Tuesday, March 11, 2008

World's Shortest Final Exam

( cited recently in The New Yorker)


Subject: Six-word memoir


In the brevity-is-the-soul-of-wit camp sits a new book, Not Quite What I Was Planning: Six-Word Memoirs by Writers Famous and Obscure.



A few samples:


After Harvard, had baby with crackhead.- Robin Templeton


70 years, few tears, hairy ears.- Bill Querengesser


Watching quietly from every door frame.- Nicole Resseguie


Savior complex makes for many disappointments.- Alanna Schubach



Boiling down one's life is an interesting exercise: Would you focus on a plot twist that shaped you, on a theme that's surfaced again and again across diverse circumstances, or on the defining aspects of your character? Getting yourself "right" in six words is probably much harder than penning a 61-pound memoir like Anonymous (Had many lovers. Wrote about them.)

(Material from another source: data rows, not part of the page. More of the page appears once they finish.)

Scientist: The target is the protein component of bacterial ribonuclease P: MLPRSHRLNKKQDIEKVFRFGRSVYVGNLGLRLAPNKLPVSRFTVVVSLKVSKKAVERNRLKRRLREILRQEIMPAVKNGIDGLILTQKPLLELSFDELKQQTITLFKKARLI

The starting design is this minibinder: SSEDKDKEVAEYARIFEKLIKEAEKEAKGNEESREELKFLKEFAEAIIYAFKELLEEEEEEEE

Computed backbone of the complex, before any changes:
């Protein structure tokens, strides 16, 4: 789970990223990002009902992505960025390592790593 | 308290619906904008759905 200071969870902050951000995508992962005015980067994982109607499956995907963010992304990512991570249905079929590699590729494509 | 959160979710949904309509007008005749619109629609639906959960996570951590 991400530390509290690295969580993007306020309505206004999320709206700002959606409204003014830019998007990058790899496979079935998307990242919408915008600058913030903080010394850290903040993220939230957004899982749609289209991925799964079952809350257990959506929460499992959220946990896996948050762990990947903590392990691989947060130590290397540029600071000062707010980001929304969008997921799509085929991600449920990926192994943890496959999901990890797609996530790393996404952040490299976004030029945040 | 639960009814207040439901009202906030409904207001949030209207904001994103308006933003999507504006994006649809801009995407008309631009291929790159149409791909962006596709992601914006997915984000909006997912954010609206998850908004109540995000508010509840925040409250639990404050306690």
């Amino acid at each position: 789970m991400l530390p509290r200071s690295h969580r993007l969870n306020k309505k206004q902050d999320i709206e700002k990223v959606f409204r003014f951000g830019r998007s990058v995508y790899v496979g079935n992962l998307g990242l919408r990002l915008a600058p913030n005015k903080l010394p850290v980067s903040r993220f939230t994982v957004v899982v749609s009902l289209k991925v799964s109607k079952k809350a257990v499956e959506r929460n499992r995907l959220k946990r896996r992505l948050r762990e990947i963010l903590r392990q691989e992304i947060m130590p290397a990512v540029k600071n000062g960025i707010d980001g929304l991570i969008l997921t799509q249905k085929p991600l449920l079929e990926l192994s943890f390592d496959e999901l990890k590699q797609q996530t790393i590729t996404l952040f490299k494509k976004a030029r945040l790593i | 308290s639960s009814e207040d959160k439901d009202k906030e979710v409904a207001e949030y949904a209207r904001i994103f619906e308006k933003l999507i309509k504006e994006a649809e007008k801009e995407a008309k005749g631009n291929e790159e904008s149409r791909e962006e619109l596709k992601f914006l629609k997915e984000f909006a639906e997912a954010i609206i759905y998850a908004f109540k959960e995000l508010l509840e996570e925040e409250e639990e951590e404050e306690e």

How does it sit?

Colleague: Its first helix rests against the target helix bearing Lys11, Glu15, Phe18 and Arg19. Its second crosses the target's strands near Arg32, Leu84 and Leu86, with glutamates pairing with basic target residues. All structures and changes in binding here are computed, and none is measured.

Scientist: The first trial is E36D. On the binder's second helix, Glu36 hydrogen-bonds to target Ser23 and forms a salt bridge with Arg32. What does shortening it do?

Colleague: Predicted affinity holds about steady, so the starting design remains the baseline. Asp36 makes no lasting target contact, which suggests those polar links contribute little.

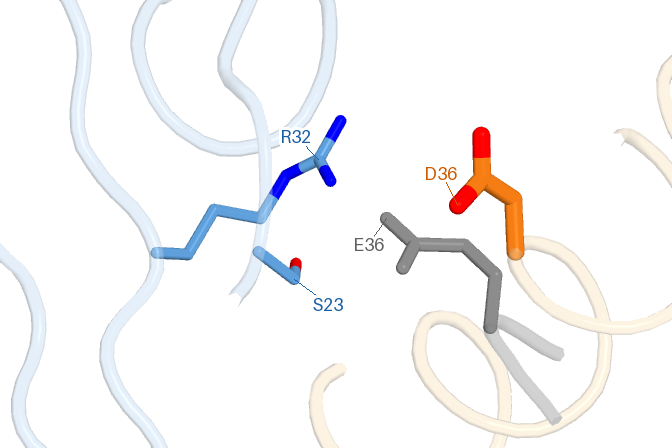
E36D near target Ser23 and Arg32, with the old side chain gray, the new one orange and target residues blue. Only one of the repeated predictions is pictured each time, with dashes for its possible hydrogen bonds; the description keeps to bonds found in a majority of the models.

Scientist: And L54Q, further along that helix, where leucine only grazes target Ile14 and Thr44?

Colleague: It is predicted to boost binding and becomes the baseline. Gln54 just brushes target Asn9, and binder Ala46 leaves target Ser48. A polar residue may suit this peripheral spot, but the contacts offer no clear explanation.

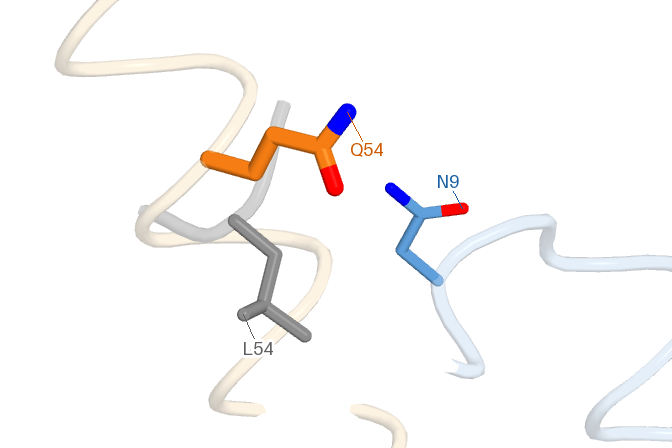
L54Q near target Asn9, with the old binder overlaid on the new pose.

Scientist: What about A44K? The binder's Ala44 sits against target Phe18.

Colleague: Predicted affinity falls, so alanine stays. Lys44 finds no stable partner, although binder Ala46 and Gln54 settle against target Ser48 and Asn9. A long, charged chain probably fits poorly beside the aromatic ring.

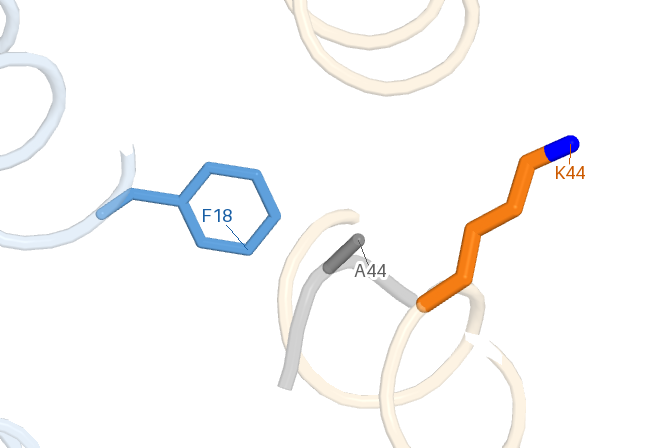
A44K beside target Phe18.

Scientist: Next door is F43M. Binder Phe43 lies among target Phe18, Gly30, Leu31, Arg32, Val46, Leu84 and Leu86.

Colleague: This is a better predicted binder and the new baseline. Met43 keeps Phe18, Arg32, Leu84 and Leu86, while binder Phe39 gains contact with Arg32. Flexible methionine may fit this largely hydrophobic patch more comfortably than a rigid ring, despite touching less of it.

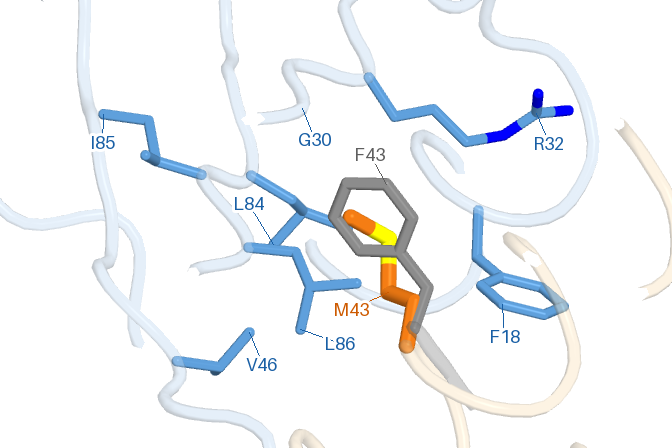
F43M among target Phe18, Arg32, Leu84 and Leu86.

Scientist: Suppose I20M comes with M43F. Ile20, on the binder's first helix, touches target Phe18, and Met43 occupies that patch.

How about getting a rhetorician right in six words? Here is your challenge: Choose one of the rhetoricians we have studied and write a six word version of her or his rhetoric. No duplications of rhetoricians, so post yours on the blog to claim it. I claim Quintilian:


Teach men: be good, speak well. -Quintilian


What's yours? You may claim your rhetorician on the blog before you are ready to post your six words.